### Assignment
Tally the lines below that contain the word "single". Only the total should be given.

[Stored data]
------------
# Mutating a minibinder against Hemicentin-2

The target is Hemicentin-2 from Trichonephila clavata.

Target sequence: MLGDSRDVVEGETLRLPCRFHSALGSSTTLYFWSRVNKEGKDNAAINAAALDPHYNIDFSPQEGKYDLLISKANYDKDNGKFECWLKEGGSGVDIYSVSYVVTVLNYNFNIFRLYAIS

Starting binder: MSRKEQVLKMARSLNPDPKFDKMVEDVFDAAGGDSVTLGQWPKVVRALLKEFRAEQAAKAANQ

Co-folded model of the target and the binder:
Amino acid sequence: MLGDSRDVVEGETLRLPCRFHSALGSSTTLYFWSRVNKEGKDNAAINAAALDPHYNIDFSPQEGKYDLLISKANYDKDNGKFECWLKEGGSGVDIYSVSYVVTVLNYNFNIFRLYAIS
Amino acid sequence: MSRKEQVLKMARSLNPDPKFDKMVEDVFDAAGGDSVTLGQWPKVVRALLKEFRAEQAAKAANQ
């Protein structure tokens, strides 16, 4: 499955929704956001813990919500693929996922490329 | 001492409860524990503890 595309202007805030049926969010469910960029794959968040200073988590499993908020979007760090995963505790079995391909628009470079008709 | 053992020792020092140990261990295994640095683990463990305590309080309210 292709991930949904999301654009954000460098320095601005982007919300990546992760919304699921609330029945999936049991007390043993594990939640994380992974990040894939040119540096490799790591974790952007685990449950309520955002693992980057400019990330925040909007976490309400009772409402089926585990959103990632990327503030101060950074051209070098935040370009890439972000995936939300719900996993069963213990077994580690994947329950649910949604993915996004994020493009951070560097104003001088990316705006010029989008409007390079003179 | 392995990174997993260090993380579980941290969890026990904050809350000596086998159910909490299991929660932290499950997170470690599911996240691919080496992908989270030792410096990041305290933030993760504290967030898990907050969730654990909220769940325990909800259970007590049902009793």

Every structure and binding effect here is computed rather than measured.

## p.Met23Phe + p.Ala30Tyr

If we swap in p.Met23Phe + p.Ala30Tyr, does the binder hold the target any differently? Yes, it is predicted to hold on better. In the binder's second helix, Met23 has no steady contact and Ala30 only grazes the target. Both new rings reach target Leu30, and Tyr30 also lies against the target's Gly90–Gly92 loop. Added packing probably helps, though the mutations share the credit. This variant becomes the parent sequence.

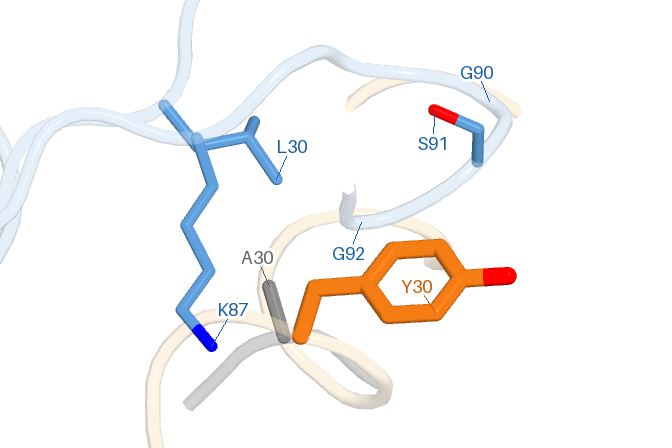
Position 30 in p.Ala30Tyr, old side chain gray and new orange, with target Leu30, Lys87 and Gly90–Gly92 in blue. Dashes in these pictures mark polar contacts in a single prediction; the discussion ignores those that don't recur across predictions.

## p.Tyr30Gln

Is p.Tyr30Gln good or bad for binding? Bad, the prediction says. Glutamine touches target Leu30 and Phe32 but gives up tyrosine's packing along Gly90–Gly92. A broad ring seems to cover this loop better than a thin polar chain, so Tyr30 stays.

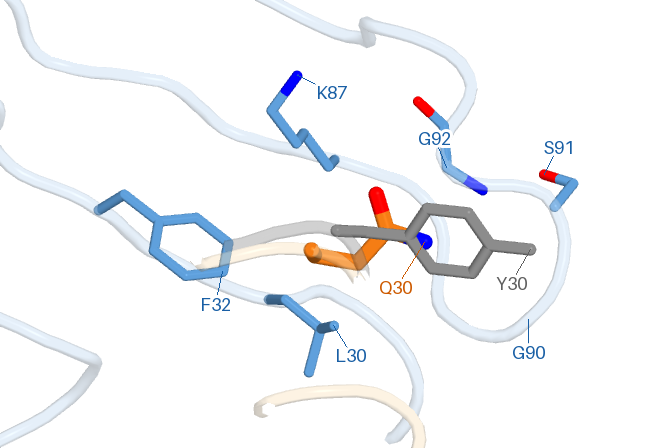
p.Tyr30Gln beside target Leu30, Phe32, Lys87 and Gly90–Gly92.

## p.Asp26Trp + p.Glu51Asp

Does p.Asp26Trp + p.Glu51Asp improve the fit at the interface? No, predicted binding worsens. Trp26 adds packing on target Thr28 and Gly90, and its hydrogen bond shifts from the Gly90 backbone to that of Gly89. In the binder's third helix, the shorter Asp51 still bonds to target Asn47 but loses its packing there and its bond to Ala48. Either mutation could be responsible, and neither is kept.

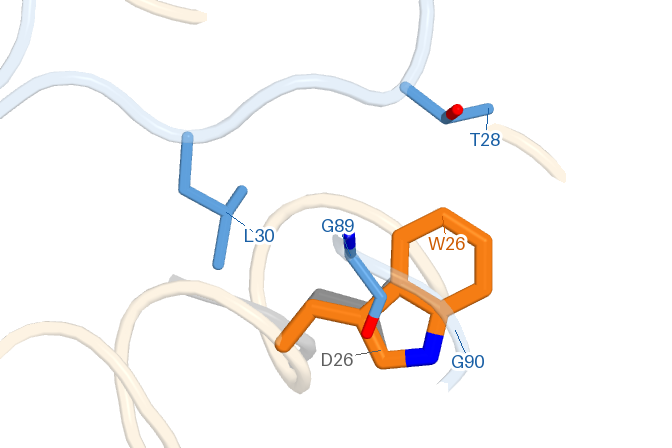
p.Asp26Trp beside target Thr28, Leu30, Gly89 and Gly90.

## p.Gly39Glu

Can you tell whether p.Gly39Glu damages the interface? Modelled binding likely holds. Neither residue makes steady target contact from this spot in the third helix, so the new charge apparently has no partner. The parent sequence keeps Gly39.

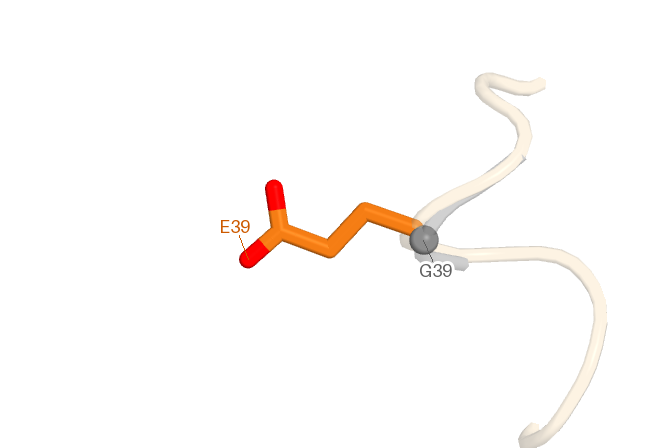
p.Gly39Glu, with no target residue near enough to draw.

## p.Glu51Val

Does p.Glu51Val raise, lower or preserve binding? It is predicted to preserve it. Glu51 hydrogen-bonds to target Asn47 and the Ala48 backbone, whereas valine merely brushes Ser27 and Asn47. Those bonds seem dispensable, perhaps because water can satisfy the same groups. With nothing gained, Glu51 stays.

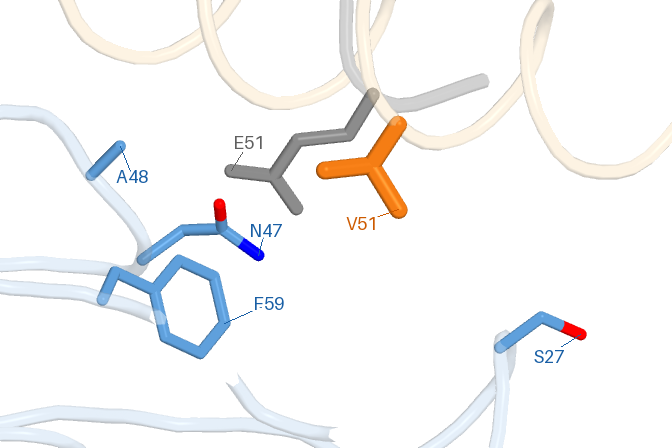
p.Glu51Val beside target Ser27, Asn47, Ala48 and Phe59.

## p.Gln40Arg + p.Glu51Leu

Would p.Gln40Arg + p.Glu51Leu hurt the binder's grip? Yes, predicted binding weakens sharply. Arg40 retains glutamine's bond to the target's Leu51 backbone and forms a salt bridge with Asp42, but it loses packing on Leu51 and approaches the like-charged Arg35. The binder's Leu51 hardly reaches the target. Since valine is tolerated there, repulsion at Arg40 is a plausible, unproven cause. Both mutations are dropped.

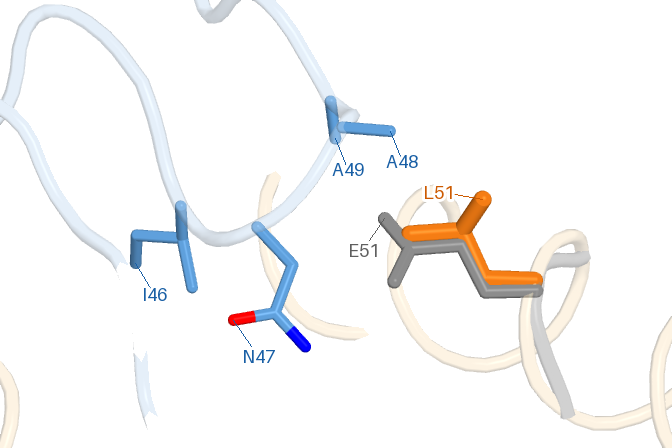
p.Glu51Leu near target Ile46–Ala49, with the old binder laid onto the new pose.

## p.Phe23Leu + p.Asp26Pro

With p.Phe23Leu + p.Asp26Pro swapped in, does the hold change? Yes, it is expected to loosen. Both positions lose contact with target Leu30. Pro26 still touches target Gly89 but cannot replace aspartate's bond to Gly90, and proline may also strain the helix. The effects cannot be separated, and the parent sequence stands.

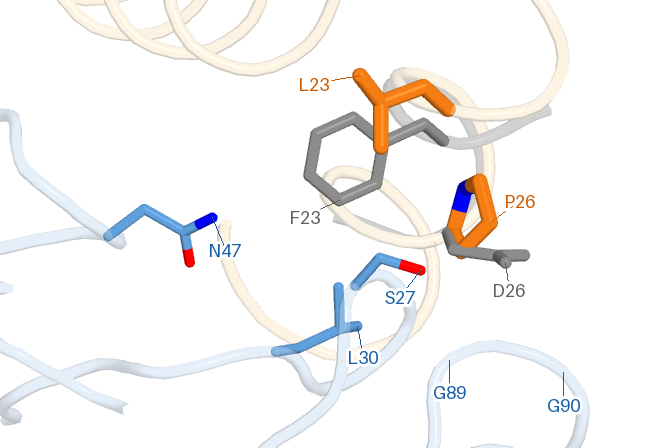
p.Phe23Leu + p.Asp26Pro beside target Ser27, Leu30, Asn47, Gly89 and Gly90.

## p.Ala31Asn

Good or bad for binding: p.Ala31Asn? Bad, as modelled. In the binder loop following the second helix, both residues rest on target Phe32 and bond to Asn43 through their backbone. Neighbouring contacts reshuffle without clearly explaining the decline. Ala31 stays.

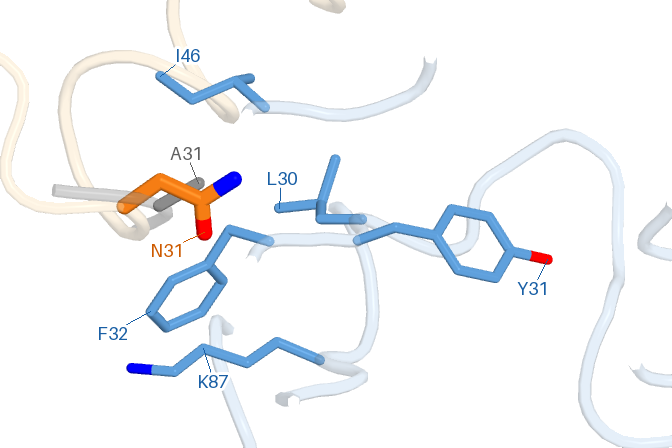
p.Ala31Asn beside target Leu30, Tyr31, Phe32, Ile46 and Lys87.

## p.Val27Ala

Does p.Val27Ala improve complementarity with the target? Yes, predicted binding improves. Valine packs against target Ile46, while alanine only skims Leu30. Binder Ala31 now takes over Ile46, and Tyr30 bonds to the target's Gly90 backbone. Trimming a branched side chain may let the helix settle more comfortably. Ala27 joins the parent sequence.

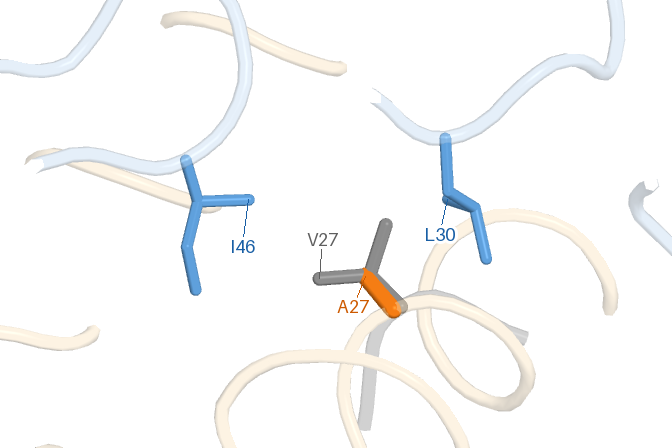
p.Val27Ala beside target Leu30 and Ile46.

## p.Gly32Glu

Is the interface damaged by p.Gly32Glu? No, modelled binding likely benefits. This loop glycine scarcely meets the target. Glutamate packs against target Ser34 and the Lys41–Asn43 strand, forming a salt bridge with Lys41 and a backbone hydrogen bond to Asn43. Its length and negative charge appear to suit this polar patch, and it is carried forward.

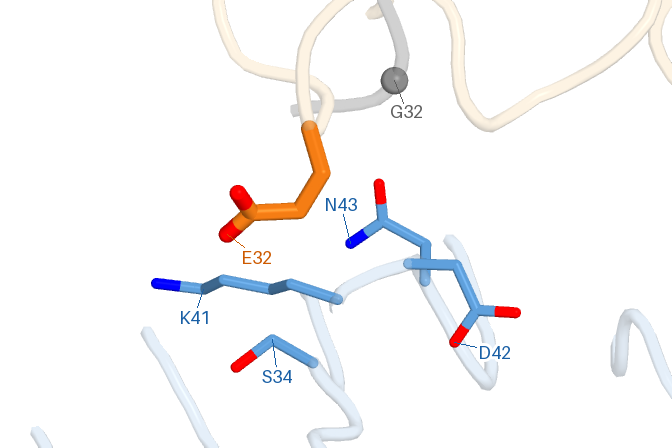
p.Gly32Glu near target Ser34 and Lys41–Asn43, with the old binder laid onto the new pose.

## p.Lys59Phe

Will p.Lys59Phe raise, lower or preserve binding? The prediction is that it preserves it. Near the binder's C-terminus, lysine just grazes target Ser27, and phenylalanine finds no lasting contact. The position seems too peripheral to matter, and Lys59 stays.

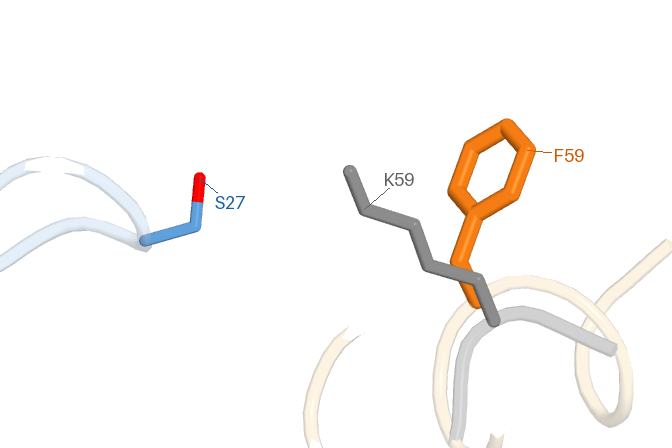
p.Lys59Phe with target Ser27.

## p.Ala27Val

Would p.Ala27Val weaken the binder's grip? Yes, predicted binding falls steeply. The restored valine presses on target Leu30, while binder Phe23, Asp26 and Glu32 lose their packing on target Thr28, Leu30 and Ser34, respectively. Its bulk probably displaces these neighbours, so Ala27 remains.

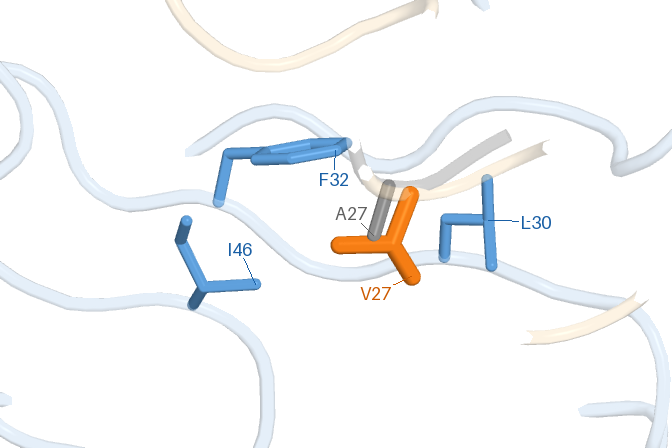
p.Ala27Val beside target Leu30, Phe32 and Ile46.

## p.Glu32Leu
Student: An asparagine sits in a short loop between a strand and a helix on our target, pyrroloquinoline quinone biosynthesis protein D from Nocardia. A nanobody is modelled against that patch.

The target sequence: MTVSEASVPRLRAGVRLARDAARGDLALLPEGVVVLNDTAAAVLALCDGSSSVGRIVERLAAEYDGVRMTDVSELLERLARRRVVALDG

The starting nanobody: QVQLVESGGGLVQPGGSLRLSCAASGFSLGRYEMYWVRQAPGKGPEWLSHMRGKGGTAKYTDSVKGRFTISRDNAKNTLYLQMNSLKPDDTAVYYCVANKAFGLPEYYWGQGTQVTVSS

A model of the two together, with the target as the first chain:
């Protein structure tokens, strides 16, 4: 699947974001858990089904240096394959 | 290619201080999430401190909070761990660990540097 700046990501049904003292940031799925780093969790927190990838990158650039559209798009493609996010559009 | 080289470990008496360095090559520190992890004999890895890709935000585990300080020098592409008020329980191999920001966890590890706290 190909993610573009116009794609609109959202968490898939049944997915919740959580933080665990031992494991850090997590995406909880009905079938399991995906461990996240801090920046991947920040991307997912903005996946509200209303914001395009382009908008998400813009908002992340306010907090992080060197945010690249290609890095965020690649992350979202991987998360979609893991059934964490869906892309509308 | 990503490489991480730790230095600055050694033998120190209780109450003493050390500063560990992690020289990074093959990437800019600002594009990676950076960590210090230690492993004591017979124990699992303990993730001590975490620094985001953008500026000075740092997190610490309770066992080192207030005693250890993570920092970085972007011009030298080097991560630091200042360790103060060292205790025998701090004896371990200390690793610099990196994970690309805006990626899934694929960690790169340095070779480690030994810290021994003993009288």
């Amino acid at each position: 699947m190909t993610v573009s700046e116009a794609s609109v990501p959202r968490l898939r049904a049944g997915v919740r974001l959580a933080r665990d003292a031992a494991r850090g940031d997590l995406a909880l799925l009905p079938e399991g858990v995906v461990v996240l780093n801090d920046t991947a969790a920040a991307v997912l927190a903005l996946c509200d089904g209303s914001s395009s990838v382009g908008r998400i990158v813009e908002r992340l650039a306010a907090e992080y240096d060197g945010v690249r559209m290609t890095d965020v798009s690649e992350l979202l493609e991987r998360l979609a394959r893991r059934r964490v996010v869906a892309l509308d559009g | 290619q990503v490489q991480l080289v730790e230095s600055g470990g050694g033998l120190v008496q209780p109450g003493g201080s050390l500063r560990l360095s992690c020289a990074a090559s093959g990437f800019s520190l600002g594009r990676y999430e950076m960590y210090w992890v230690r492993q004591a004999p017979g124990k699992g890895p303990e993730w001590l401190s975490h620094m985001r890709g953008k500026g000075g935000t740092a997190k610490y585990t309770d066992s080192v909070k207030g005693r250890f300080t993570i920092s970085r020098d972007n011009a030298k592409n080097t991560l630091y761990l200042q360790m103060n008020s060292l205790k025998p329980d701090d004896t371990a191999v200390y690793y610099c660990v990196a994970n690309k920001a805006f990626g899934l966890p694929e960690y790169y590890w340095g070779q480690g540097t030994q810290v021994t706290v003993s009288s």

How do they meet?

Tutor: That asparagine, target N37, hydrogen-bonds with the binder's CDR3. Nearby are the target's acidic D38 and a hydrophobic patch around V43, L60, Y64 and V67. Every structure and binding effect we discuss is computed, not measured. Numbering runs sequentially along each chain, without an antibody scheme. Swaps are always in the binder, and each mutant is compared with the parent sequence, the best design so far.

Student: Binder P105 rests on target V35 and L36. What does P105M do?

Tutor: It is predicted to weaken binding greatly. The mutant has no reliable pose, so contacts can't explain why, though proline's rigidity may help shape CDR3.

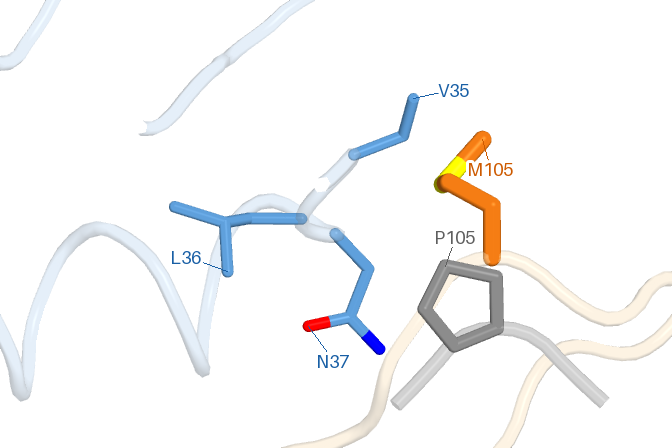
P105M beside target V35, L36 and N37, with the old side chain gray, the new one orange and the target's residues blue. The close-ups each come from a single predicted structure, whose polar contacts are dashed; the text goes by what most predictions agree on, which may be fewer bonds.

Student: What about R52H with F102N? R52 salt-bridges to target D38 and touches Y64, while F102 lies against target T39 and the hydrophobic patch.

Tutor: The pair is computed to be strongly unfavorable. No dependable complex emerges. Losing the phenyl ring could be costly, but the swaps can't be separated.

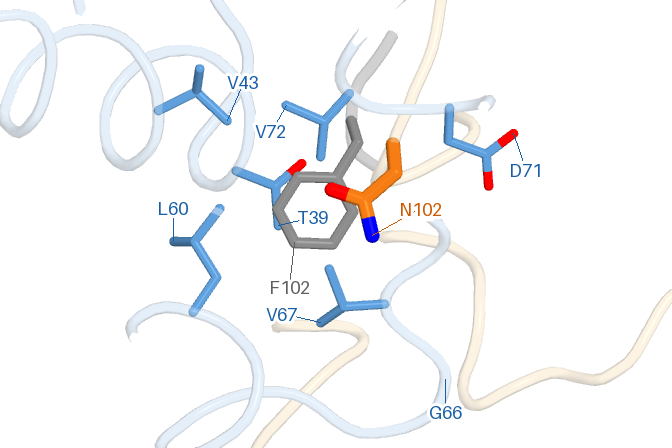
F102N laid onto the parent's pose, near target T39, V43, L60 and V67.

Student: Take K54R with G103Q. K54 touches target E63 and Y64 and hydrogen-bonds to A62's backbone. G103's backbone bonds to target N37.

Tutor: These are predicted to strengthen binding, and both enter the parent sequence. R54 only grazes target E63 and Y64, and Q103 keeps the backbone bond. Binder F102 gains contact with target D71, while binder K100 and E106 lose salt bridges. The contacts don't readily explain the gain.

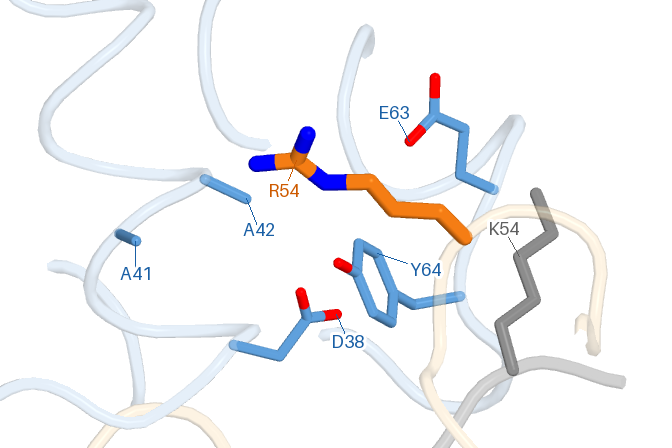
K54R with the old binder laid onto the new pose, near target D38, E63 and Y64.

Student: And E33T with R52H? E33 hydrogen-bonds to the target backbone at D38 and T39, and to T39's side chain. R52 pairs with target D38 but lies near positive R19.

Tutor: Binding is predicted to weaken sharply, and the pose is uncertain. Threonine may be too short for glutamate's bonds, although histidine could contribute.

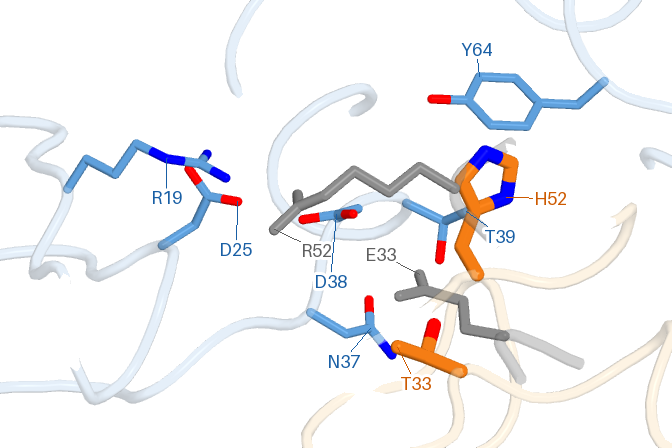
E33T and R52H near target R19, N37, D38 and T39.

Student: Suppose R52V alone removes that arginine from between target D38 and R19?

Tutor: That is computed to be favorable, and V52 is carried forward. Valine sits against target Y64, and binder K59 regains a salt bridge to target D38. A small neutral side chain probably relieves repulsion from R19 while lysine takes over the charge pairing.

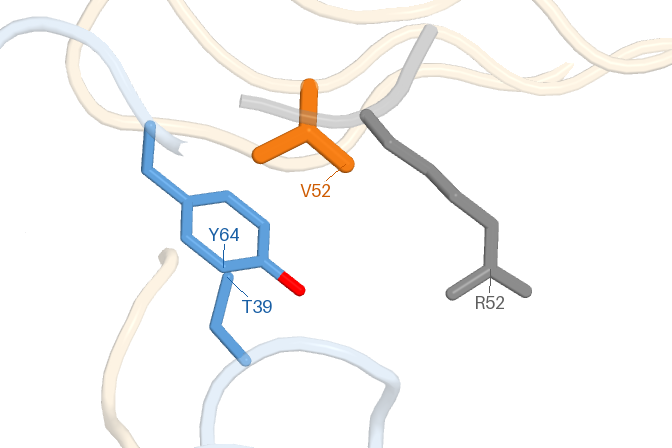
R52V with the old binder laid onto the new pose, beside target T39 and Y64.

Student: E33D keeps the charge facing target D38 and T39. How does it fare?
------------
### Reply to the exercise
2